> **Requirement**
From the records below, take each line where the string "with" shows up and copy it.

Records from a collection

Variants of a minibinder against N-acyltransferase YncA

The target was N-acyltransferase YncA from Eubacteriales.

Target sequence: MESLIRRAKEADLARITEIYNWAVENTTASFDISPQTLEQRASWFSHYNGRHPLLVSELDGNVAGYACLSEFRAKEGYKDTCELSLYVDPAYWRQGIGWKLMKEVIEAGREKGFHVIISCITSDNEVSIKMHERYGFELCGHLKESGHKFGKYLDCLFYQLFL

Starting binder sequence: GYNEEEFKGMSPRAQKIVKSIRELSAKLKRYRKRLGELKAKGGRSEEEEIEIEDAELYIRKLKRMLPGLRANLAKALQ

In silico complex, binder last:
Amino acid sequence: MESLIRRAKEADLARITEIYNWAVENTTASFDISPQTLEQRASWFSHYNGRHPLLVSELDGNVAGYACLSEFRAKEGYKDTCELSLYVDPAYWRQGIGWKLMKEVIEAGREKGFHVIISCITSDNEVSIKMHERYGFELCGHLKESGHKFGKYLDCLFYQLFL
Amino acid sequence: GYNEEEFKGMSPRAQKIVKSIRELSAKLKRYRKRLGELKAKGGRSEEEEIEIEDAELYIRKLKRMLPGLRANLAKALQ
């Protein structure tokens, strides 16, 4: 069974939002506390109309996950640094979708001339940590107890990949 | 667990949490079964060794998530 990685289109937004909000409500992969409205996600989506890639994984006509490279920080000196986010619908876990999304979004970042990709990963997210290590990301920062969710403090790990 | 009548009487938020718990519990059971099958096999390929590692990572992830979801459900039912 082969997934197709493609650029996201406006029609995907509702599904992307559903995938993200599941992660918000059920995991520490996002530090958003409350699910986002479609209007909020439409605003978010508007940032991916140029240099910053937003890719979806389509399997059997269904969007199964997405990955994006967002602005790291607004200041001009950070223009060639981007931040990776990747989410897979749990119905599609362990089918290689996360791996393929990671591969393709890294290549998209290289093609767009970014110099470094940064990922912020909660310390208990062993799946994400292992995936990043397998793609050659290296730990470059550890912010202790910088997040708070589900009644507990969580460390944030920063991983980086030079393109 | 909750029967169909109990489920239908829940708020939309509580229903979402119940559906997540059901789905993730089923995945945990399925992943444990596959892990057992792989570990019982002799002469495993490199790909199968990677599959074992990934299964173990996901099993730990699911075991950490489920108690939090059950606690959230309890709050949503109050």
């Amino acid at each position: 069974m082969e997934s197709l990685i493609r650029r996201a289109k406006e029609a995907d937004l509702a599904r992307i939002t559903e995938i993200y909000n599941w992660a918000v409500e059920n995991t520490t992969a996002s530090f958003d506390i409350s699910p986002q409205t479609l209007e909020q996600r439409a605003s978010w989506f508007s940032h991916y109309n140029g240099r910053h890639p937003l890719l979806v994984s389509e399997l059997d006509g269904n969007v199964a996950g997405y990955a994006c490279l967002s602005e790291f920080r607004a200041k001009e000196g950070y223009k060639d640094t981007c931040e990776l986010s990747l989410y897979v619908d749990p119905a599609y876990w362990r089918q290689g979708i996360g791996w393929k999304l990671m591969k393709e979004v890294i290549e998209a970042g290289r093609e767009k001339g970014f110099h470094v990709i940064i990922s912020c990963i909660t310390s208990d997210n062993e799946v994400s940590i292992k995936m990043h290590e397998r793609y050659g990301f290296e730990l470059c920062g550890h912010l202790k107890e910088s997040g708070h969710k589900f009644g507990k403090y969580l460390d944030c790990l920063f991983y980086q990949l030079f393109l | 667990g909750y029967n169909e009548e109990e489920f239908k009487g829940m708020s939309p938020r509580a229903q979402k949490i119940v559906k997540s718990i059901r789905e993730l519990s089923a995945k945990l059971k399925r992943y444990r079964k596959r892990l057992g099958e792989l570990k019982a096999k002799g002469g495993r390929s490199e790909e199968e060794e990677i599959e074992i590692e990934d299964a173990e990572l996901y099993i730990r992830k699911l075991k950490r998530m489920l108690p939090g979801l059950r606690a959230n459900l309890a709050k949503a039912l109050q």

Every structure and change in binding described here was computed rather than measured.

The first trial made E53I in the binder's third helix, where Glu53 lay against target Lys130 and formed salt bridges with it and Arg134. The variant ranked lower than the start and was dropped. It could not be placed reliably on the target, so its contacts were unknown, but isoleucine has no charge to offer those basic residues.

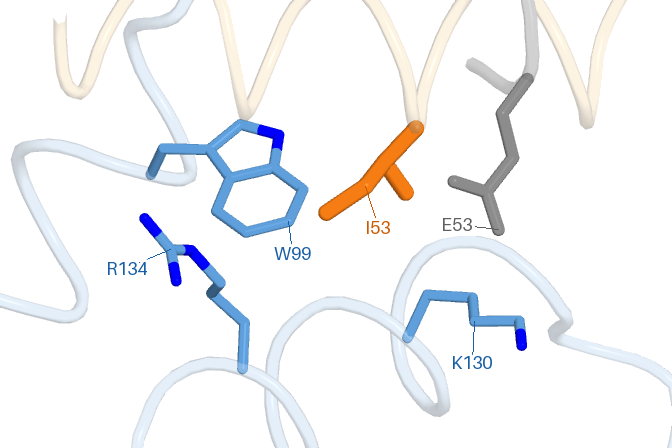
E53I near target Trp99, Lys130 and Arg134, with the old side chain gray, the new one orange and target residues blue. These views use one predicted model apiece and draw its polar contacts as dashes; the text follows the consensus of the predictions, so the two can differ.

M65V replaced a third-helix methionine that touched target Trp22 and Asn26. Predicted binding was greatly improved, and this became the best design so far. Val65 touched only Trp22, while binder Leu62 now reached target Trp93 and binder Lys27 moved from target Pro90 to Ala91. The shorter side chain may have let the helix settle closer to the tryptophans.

> **Written solution**
The first trial made E53I in the binder's third helix, where Glu53 lay against target Lys130 and formed salt bridges with it and Arg134. The variant ranked lower than the start and was dropped. It could not be placed reliably on the target, so its contacts were unknown, but isoleucine has no charge to offer those basic residues.
E53I near target Trp99, Lys130 and Arg134, with the old side chain gray, the new one orange and target residues blue. These views use one predicted model apiece and draw its polar contacts as dashes; the text follows the consensus of the predictions, so the two can differ.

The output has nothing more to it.